El puerto de Maó ha vivido este sábado una de esas jornadas que no pasan desapercibidas. Dos grandes cruceros, el MSC Opera y el Crystal Serenity, han coincidido en la rada mahonesa, ofreciendo una estampa espectacular que ha despertado la curiosidad y admiración tanto de los visitantes como de los residentes que paseaban por el puerto.
La llegada simultánea de ambos buques supone la llegada a la Isla de miles de turistas, ya que entre los dos pueden transportar más de 3.300 pasajeros en una sola escala, sin contar a los más de 1.300 tripulantes que viajan a bordo de ambas embarcaciones.
El de mayor capacidad es el MSC Opera, uno de los barcos clásicos de la flota de MSC Cruceros. Este elegante buque cuenta con 13 cubiertas y puede alojar a cerca de 2.600 pasajeros, además de varios centenares de tripulantes. A bordo ofrece una amplia variedad de servicios, entre ellos restaurantes de alta cocina, un teatro al estilo Broadway, zonas comerciales y espacios dedicados al bienestar y al spa.

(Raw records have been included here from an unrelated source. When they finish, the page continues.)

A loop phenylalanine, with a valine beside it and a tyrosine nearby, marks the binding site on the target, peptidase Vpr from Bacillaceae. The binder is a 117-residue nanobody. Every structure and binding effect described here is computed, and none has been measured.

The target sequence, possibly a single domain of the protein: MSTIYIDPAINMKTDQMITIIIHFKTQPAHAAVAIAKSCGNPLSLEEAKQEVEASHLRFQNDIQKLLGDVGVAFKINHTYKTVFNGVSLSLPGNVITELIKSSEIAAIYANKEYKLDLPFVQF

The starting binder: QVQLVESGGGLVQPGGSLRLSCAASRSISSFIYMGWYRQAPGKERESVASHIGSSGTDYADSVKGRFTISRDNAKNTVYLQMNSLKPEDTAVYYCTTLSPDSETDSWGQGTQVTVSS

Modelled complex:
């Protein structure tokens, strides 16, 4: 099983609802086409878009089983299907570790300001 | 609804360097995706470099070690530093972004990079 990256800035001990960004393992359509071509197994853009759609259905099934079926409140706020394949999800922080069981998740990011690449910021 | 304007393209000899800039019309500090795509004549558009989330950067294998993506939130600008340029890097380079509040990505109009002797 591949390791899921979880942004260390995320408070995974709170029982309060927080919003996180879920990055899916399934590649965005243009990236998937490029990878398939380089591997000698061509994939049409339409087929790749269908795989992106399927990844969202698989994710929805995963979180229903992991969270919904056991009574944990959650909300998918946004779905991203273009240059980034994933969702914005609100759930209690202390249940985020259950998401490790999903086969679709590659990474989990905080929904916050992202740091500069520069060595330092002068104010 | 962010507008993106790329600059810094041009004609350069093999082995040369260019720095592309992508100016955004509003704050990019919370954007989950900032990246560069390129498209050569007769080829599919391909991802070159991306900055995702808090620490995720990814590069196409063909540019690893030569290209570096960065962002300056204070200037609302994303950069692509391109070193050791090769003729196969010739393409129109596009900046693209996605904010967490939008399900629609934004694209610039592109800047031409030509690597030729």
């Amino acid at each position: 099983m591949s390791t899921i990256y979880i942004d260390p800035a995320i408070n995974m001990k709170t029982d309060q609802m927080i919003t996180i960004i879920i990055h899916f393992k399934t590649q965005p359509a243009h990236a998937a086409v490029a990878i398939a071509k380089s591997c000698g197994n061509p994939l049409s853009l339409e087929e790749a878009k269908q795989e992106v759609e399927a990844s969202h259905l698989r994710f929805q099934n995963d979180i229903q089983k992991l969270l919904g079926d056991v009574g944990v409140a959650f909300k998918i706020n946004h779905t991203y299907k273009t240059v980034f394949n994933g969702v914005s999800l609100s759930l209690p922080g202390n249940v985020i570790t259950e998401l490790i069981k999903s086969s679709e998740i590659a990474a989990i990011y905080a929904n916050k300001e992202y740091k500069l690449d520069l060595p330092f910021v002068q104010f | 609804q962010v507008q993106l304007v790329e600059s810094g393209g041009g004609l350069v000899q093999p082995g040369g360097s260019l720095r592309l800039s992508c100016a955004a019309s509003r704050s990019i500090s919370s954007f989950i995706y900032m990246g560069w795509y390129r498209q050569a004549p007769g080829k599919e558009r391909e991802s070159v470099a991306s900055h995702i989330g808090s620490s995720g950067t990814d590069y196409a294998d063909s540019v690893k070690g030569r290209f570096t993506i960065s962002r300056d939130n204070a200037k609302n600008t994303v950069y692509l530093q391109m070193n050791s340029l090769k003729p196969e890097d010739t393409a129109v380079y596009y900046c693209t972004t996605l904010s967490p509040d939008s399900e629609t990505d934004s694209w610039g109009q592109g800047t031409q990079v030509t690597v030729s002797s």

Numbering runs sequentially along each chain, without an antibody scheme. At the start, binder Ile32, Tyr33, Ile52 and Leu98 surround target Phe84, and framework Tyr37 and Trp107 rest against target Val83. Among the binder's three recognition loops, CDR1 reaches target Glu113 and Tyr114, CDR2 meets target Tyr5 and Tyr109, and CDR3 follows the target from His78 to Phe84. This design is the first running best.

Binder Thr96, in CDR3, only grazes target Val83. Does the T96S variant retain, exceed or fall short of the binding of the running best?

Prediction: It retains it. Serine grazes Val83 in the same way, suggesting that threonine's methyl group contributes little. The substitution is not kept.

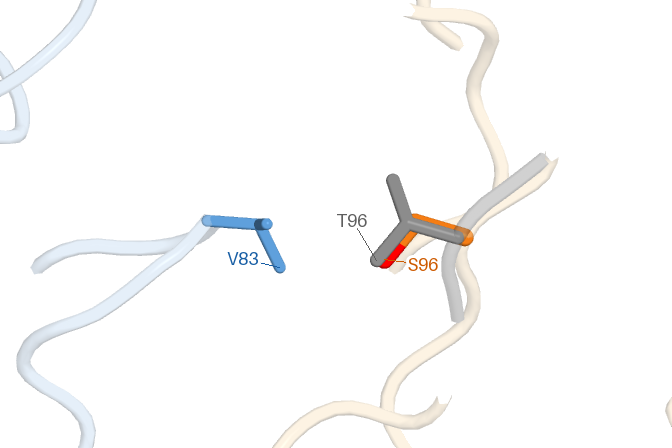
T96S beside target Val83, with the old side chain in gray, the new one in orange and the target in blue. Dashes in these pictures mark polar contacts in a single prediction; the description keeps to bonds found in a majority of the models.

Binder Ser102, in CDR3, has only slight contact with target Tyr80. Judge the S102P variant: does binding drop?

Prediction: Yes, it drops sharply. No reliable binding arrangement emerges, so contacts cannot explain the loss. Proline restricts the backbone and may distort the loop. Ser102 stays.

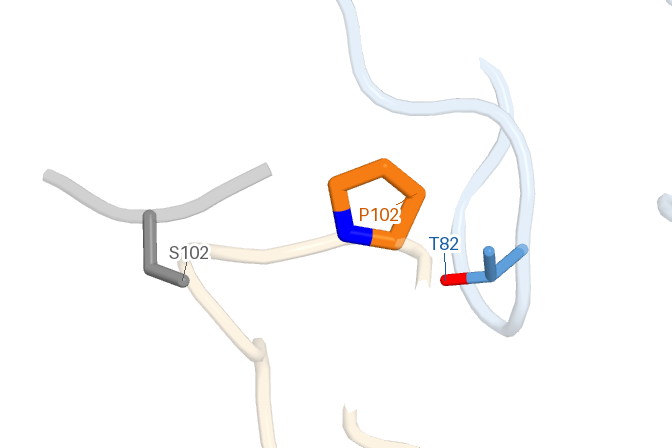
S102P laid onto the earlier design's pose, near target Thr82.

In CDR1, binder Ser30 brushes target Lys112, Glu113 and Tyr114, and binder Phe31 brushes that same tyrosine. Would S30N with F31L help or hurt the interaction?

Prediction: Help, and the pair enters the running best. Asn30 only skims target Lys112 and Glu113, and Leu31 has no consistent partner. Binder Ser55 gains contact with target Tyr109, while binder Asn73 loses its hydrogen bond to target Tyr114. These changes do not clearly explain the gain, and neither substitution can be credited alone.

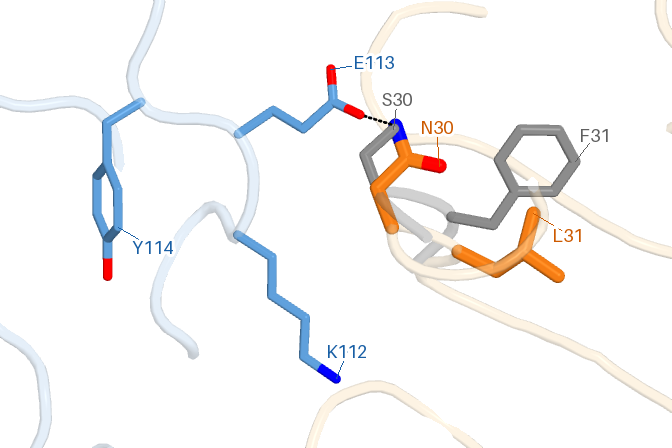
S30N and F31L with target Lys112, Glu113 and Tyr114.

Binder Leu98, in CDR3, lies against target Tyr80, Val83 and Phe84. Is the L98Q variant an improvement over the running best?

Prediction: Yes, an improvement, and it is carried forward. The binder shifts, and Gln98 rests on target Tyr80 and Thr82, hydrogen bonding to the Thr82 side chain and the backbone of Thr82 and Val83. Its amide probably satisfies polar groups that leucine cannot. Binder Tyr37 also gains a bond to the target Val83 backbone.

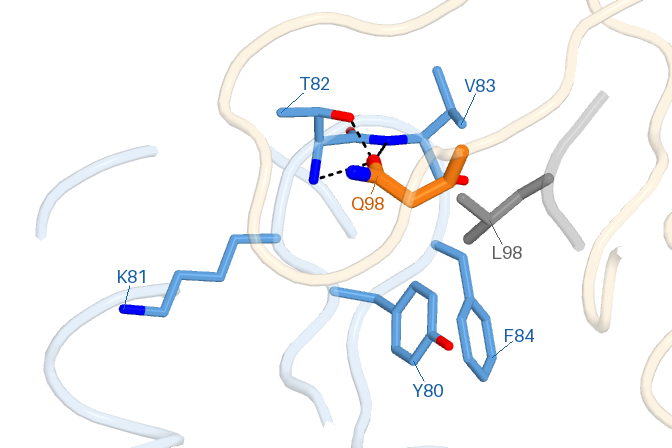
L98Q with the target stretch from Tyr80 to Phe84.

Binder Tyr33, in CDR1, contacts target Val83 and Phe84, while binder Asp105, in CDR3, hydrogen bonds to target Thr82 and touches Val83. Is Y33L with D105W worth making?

Junto a él ha atracado el Crystal Serenity, considerado uno de los cruceros de ultra lujo más exclusivos del mundo. Tras una profunda remodelación, su capacidad quedó reducida a tan solo 740 pasajeros, atendidos por una tripulación de unas 650 personas, lo que le permite ofrecer uno de los ratios de servicio más elevados del sector. Entre sus singularidades destaca albergar la única sucursal del prestigioso restaurante Nobu en alta mar.